**TASK GOAL:** Exact duplicates of all the records are needed.
□ □ □ □ □ □ □
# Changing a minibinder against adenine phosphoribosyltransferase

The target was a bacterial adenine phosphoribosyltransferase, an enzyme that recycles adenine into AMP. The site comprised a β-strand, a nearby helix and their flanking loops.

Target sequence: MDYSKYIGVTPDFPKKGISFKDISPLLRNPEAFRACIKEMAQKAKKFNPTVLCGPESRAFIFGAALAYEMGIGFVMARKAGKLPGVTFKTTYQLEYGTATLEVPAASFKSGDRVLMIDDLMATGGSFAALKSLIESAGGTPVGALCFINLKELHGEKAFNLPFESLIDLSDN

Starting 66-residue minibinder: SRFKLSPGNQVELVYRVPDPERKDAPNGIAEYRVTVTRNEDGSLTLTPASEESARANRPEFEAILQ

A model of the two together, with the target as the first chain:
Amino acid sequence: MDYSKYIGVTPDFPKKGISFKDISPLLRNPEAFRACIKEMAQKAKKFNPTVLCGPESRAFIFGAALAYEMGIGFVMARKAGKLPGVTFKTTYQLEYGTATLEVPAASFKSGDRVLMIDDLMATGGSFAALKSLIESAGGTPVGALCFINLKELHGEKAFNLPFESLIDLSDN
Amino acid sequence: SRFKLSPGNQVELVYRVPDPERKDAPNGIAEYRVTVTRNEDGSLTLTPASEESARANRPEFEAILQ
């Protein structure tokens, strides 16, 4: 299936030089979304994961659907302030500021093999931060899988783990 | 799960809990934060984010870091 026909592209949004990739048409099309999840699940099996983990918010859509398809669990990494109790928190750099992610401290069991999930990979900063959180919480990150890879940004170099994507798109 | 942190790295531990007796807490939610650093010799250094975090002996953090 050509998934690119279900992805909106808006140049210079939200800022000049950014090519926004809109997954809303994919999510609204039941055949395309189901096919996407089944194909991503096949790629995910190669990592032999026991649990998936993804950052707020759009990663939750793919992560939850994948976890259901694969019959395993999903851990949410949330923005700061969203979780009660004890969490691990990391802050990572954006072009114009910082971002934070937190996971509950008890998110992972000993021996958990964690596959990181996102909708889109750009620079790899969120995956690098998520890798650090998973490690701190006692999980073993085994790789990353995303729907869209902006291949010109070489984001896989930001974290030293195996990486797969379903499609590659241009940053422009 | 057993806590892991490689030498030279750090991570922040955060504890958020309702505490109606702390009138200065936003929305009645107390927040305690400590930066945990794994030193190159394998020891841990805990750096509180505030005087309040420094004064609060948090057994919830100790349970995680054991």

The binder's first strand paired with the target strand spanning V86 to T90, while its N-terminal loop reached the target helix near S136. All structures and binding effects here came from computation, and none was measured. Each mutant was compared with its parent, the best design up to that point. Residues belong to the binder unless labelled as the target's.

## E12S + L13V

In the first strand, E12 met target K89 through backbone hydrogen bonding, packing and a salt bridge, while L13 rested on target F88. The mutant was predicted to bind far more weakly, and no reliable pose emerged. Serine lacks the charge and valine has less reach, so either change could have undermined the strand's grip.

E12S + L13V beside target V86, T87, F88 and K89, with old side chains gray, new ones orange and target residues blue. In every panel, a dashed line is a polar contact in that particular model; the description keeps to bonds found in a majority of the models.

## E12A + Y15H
□ □ □ □ □ □ □
**ANSWER BOX:**
# Changing a minibinder against adenine phosphoribosyltransferase

The target was a bacterial adenine phosphoribosyltransferase, an enzyme that recycles adenine into AMP. The site comprised a β-strand, a nearby helix and their flanking loops.

Target sequence: MDYSKYIGVTPDFPKKGISFKDISPLLRNPEAFRACIKEMAQKAKKFNPTVLCGPESRAFIFGAALAYEMGIGFVMARKAGKLPGVTFKTTYQLEYGTATLEVPAASFKSGDRVLMIDDLMATGGSFAALKSLIESAGGTPVGALCFINLKELHGEKAFNLPFESLIDLSDN

Starting 66-residue minibinder: SRFKLSPGNQVELVYRVPDPERKDAPNGIAEYRVTVTRNEDGSLTLTPASEESARANRPEFEAILQ

A model of the two together, with the target as the first chain:
Amino acid sequence: MDYSKYIGVTPDFPKKGISFKDISPLLRNPEAFRACIKEMAQKAKKFNPTVLCGPESRAFIFGAALAYEMGIGFVMARKAGKLPGVTFKTTYQLEYGTATLEVPAASFKSGDRVLMIDDLMATGGSFAALKSLIESAGGTPVGALCFINLKELHGEKAFNLPFESLIDLSDN
Amino acid sequence: SRFKLSPGNQVELVYRVPDPERKDAPNGIAEYRVTVTRNEDGSLTLTPASEESARANRPEFEAILQ
């Protein structure tokens, strides 16, 4: 299936030089979304994961659907302030500021093999931060899988783990 | 799960809990934060984010870091 026909592209949004990739048409099309999840699940099996983990918010859509398809669990990494109790928190750099992610401290069991999930990979900063959180919480990150890879940004170099994507798109 | 942190790295531990007796807490939610650093010799250094975090002996953090 050509998934690119279900992805909106808006140049210079939200800022000049950014090519926004809109997954809303994919999510609204039941055949395309189901096919996407089944194909991503096949790629995910190669990592032999026991649990998936993804950052707020759009990663939750793919992560939850994948976890259901694969019959395993999903851990949410949330923005700061969203979780009660004890969490691990990391802050990572954006072009114009910082971002934070937190996971509950008890998110992972000993021996958990964690596959990181996102909708889109750009620079790899969120995956690098998520890798650090998973490690701190006692999980073993085994790789990353995303729907869209902006291949010109070489984001896989930001974290030293195996990486797969379903499609590659241009940053422009 | 057993806590892991490689030498030279750090991570922040955060504890958020309702505490109606702390009138200065936003929305009645107390927040305690400590930066945990794994030193190159394998020891841990805990750096509180505030005087309040420094004064609060948090057994919830100790349970995680054991």

The binder's first strand paired with the target strand spanning V86 to T90, while its N-terminal loop reached the target helix near S136. All structures and binding effects here came from computation, and none was measured. Each mutant was compared with its parent, the best design up to that point. Residues belong to the binder unless labelled as the target's.

## E12S + L13V

In the first strand, E12 met target K89 through backbone hydrogen bonding, packing and a salt bridge, while L13 rested on target F88. The mutant was predicted to bind far more weakly, and no reliable pose emerged. Serine lacks the charge and valine has less reach, so either change could have undermined the strand's grip.

E12S + L13V beside target V86, T87, F88 and K89, with old side chains gray, new ones orange and target residues blue. In every panel, a dashed line is a polar contact in that particular model; the description keeps to bonds found in a majority of the models.

## E12A + Y15H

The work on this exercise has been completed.